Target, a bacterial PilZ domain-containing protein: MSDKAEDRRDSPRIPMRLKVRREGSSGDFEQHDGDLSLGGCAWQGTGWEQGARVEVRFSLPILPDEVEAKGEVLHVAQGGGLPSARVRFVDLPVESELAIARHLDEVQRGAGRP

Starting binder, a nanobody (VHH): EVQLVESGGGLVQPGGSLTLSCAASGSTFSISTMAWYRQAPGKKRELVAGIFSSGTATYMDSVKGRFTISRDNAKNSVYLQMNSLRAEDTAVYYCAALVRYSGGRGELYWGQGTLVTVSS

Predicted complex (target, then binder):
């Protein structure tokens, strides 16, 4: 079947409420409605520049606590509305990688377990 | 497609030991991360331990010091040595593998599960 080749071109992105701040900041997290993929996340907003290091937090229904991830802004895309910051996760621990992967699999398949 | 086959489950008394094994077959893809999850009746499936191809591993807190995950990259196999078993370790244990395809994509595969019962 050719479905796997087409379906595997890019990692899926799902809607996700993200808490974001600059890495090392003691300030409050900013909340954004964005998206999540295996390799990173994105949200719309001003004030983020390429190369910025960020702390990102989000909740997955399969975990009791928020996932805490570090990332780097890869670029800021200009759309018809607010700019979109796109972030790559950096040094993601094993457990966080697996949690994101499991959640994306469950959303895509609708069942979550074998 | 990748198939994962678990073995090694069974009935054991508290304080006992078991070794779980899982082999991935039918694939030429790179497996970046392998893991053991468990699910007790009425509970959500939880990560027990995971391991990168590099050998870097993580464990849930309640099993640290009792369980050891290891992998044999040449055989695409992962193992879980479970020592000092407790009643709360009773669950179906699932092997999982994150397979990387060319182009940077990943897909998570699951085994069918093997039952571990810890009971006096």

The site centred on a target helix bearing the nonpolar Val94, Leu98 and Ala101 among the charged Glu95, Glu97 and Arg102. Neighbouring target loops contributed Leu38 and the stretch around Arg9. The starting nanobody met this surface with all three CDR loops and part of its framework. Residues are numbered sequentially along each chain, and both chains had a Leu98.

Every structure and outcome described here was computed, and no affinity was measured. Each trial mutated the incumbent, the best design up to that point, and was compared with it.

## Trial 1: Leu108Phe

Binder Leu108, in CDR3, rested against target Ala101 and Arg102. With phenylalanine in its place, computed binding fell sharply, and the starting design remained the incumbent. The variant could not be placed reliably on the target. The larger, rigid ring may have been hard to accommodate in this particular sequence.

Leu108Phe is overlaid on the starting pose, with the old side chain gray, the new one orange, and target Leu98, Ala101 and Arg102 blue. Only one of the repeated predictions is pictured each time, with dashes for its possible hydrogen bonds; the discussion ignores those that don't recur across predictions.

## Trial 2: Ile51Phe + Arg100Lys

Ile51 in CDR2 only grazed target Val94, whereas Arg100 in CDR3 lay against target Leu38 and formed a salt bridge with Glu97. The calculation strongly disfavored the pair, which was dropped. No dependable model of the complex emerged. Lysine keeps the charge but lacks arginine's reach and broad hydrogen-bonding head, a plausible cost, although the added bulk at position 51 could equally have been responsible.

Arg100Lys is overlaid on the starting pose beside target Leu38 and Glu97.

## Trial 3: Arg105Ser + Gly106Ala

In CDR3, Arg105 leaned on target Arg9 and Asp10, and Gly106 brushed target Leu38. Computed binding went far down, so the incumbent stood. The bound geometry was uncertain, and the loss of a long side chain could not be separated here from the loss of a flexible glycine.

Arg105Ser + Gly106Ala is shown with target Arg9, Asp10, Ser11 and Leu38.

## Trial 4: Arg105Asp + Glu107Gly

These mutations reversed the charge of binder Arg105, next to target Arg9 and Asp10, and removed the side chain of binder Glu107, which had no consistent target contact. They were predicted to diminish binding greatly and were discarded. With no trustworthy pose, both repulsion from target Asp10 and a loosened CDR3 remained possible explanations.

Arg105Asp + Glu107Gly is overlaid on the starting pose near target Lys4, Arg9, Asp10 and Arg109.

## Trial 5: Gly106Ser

----

- Assignment -
The line with "Arg105Asp + Glu107Gly is", the last line of the data above, and every line between them should be duplicated exactly, with nothing else.

- Reply to the task -
Arg105Asp + Glu107Gly is overlaid on the starting pose near target Lys4, Arg9, Asp10 and Arg109.

## Trial 5: Gly106Ser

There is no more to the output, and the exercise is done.